Tourism Tasmania and Scott Sporleder, Matador
Tourism Tasmania and Scott Sporleder, Matador
Travel Tip

9 of the best Tassie Waterfall Walks

Kathryn Leahy
When forests are lush and rivers are full, this is your cue to walk to waterfalls in wild places. Why so? Because this is when the falls look their best. There are 230 known waterfalls in Tasmania. Here’s a handful of the best to get you started.

1. Russell Falls

Venture a little over an hour west of Hobart to Mount Field National Park to witness Russell Falls. Tilt your head skyward and it’s not hard to see why it’s Tasmania’s most photographed waterfall. There are three tall tiers to take in. Take the walk at night with a torch to guide you and see glow worms by the falls.

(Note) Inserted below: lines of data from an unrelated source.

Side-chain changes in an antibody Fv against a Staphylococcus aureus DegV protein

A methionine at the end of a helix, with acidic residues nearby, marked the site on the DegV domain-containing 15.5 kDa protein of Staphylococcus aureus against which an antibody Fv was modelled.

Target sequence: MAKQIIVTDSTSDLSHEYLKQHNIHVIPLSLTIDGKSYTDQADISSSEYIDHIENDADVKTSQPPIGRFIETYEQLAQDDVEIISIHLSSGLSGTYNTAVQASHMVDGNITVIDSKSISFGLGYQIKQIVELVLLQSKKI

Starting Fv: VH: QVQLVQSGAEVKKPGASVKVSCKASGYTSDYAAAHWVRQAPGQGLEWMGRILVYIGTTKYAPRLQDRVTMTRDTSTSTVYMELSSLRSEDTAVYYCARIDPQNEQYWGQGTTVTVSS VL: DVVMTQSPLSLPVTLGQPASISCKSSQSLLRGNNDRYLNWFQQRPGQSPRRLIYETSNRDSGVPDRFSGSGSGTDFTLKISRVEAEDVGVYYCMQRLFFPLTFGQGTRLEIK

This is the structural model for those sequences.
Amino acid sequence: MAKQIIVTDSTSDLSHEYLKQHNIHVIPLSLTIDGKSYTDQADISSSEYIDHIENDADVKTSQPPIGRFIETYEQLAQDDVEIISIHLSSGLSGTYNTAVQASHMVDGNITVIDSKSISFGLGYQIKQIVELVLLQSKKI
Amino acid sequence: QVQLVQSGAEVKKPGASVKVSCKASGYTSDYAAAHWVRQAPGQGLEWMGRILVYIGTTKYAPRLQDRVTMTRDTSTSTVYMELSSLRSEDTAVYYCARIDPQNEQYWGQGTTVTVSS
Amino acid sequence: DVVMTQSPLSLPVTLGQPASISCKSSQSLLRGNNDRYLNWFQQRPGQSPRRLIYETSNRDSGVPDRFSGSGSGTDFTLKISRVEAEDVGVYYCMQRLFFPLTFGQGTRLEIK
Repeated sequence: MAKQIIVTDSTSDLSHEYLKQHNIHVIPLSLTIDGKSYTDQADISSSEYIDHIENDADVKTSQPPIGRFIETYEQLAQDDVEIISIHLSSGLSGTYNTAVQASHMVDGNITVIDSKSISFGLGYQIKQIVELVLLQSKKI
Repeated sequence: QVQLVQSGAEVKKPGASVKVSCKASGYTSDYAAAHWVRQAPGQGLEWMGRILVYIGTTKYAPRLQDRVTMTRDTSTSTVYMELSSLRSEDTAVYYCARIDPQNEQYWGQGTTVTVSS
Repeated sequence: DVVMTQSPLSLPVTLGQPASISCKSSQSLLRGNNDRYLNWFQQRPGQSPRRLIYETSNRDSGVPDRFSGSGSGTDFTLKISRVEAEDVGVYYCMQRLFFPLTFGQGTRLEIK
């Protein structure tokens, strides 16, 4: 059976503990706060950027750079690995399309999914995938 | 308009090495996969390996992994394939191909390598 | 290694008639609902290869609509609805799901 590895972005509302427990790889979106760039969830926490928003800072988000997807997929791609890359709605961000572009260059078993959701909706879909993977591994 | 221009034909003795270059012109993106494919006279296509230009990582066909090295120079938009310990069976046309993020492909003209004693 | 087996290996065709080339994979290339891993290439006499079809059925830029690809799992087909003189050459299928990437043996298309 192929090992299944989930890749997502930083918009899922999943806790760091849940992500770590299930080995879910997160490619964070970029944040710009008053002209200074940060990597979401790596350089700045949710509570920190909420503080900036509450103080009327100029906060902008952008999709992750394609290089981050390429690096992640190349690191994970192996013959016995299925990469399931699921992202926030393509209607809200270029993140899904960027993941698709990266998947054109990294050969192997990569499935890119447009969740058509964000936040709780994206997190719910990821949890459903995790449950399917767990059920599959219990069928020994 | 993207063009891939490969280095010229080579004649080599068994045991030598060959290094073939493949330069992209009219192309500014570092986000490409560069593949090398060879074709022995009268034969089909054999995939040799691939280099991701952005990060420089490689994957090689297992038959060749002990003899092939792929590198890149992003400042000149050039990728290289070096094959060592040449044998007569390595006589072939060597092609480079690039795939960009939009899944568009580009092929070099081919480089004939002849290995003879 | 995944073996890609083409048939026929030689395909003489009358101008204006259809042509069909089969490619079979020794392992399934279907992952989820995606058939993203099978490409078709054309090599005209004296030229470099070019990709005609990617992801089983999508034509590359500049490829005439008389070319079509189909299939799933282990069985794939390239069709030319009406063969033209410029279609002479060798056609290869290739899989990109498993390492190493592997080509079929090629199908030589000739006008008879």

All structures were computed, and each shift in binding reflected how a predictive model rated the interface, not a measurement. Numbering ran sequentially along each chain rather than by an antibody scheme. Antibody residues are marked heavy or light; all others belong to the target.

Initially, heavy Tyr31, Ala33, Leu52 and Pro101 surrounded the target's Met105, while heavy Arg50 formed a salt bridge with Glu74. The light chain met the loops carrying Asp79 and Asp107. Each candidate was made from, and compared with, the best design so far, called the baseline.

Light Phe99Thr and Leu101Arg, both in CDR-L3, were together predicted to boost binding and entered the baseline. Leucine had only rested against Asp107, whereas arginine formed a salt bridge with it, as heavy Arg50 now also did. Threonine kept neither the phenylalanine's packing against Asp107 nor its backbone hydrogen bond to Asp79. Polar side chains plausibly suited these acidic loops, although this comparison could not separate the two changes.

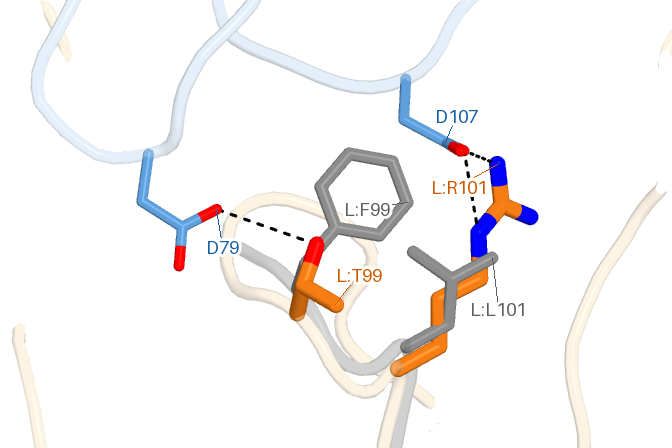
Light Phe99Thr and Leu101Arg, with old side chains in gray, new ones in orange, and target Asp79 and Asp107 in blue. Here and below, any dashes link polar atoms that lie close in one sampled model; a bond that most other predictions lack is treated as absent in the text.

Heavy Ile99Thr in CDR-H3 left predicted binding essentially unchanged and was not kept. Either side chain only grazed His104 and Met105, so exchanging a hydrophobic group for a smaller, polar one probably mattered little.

Waterfall in the rainforest
Kathryn Leahy
Russell Falls

2. Horseshoe Falls

Also in the Mount Field National Park, and only a short uphill climb from Russell Falls is Horseshoe Falls. People often spot platypus here, overturning pebbles on the hunt for food. Stay quiet and these webbed wonders will happily forage while you watch on.

Waterfall in winter flood
Lee Henley
Horseshoe Falls in flood

3. Lady Barron Falls

Mount Field’s third and final waterfall walk will lead you to Lady Barron Falls. The track passes through rainforest under a canopy of Swamp Gums, one of the world’s tallest flowering trees, eventually arriving at the base of a multi-tiered waterfall.

A waterfall in flood in winter
Kathryn Leahy
Lady Barron Falls in flood in winter

4. Snug Falls

Just a 30-minute drive south of Hobart is the tiny town of Snug. Blink and you’ll miss it, let alone the sign that points towards your next waterfall walk. It’s all downhill to Snug Falls, which means it’s uphill all the way back. At the end of the track, there are a few slippery rocks to navigate so wear your walking shoes.

Woman standing by a waterfall in a rainforest
Kathryn Leahy
Snug Falls in winter

5. Liffey Falls

Travel for just under an hour from Launceston and you’ll arrive at Liffey Falls. We suggest you call into Deloraine Deli first. The friendly staff will help you pick out some tasty Tassie picnic supplies. You’re going to want to stay a while at this waterfall, for more reasons than one. There are a number of smaller falls to take in leading up to the final tier and main attraction, Liffey Falls – all of them encircled by lush ancient rainforest.

A waterfall in the forest
Kathryn Leahy
Liffey Falls in winter

6. Montezuma Falls

If you want tall waterfalls, Montezuma is Tasmania’s largest at 104 metres. This waterfall is deep in the wilderness ­– 2 hours and 30 mins from Devonport or just over an hour from Strahan. The area is rich in mining and railway history and the base of the track was once part of the Dundas Tramway. Look for the original sleepers from the old tram line. An unsealed road delivers you to the track, which is also shared by mountain bikers.

Two mountain bikers watching a waterfall in the rainforest on the West Coast of Tasmania
Flow Mountain Bike
Montezuma seen from the base of the falls

7. Nelson Falls

This waterfall is nestled in a Wilderness World Heritage Area. About three hours into your trip between Hobart and Queenstown, Nelson Falls is surrounded by ancient plant species thriving in the cool-temperate rainforest. Follow the boardwalk until the falls are finally revealed.

Nelson Falls world heritage wilderness short walk tasmania
Tourism Australia and Graham Freeman
Nelson Falls

8. St Columba Falls

In the island’s north-west corner, about 2 hours from Launceston, water from the South George River takes an impressive 90-metre tumble down steep granite ledges over St Columba Falls. The track to the falls is met by fast-flowing streams and sheltered by giant century-old man ferns. Feel peckish after your walk? Call into Pyengana Dairy for some cheese on the drive out.

A river in the rainforest in northern Tamania
Andrew McIntosh, Ocean Photography
On the St Columba Falls walking track

9. Horsetail Falls

Horsetail Falls, near Queenstown, is dependent on recent rainfall to inspire awe. As Queenstown rarely gets four days without rain, it flows most weeks. The view as you walk to see if the falls are flowing or not is worth the trip. Drive 5km out of Queenstown to the small town of Gormanston to find the start of the track. Built near the foothills of Mt Owen, the vista from the track takes in the winding road down to Queenstown, the mountains to the south and the ocean to the west.

elevated walking track to Horsetail Falls
Jess Bonde
The boardwalk track to Horsetail Falls

It might be tempting to explore further into the forest, but keep in mind the Tasmanian bush is a delicate ecosystem, so stay on the paths provided to keep our forests pristine for years to come.